Ses œuvres furent rééditées plusieurs fois au XVIIe siècle, preuve de leur popularité, mais elles tombèrent dans l'oubli pendant plus de deux siècles. Ce n'est qu'au XXe siècle que la critique féministe la redécouvrit, la reconnaissant comme une précurseure majeure de la littérature féministe hispanique.

Sources primaires

Novelas amorosas y exemplares — Prólogo al lector (1637)
¿Quién duda, lector mío, que te causará admiración que una mujer tenga despejo, no sólo para escribir un libro, sino para darle a la estampa?
Desengaños amorosos — Introducción (1647)
Las mujeres tienen alma igual a la de los hombres; la razón está en no dejarlas ejercitar las potencias, cerrándoles los libros y las escuelas.
Novelas amorosas y exemplares — La fuerza del amor (1637)
No hay cosa más ingrata que el hombre que ha sido querido, ni más olvidadiza que la mujer que ha amado sin ser correspondida.
Desengaños amorosos — El verdugo de su esposa (1647)
Si los hombres usaran de la misma lealtad que piden a las mujeres, no hubiera tantas desgraciadas.

Lieux clés

Madrid, Espagne

Capitale du royaume et centre intellectuel de l'Espagne du Siècle d'or, Madrid est la ville où María de Zayas passa la plus grande partie de sa vie. Elle y fréquenta les académies littéraires et les milieux cultivés de la cour de Philippe IV.

Saragosse, Aragon

C'est à Saragosse que fut publié le premier recueil de María de Zayas en 1637, chez l'imprimeur Pedro Escuer. La ville était un important centre d'imprimerie et de diffusion littéraire dans l'Espagne du XVIIe siècle.

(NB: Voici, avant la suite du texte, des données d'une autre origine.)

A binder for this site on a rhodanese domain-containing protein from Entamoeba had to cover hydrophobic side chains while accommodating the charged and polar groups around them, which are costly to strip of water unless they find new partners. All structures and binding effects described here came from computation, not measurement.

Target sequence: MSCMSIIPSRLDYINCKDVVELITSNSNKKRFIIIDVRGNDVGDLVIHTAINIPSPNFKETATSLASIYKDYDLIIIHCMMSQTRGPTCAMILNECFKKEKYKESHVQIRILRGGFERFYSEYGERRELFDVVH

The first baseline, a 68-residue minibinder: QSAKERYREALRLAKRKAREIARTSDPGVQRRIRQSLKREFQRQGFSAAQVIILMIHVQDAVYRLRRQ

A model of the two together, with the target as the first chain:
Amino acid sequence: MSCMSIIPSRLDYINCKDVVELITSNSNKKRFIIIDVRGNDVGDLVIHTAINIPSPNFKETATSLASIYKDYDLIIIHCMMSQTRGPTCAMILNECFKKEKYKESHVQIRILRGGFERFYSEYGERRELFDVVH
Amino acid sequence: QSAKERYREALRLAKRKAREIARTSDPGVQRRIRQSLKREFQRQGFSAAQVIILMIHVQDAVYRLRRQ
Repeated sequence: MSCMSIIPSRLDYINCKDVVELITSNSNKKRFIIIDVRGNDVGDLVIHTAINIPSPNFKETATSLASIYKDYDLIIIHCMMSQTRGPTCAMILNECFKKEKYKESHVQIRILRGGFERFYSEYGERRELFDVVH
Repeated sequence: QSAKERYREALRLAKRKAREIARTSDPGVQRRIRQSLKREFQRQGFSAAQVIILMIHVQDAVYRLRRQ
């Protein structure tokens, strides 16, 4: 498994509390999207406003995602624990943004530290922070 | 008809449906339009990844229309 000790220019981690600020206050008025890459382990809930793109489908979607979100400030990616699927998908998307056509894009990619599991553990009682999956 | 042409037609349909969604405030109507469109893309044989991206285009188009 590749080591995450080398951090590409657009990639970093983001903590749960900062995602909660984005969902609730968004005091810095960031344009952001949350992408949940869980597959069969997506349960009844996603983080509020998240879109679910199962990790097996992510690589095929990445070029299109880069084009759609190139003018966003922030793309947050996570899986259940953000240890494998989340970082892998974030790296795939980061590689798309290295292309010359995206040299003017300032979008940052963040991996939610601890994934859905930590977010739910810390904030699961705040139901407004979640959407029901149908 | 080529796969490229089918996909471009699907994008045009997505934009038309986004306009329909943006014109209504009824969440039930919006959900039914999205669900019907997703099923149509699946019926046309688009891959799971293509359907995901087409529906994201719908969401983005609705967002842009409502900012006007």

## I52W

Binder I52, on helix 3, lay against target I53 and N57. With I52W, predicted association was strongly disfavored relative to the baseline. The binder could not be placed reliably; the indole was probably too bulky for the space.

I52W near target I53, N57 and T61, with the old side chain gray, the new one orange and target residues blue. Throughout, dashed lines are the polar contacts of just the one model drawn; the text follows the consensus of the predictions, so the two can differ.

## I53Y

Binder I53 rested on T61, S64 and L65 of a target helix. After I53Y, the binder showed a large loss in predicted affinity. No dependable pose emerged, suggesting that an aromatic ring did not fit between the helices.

Naples (vice-royaume espagnol)

Son père, Pedro de Zayas, fut soldat et administrateur au service de la couronne espagnole en Italie. María de Zayas séjourna probablement à Naples dans son enfance, ce qui explique sa connaissance de la culture et de la littérature italiennes visible dans ses œuvres.

Valladolid, Castille

Ancienne capitale de l'Espagne où la famille royale résida au début du XVIIe siècle, Valladolid était un foyer culturel important que María de Zayas aurait pu fréquenter dans sa jeunesse.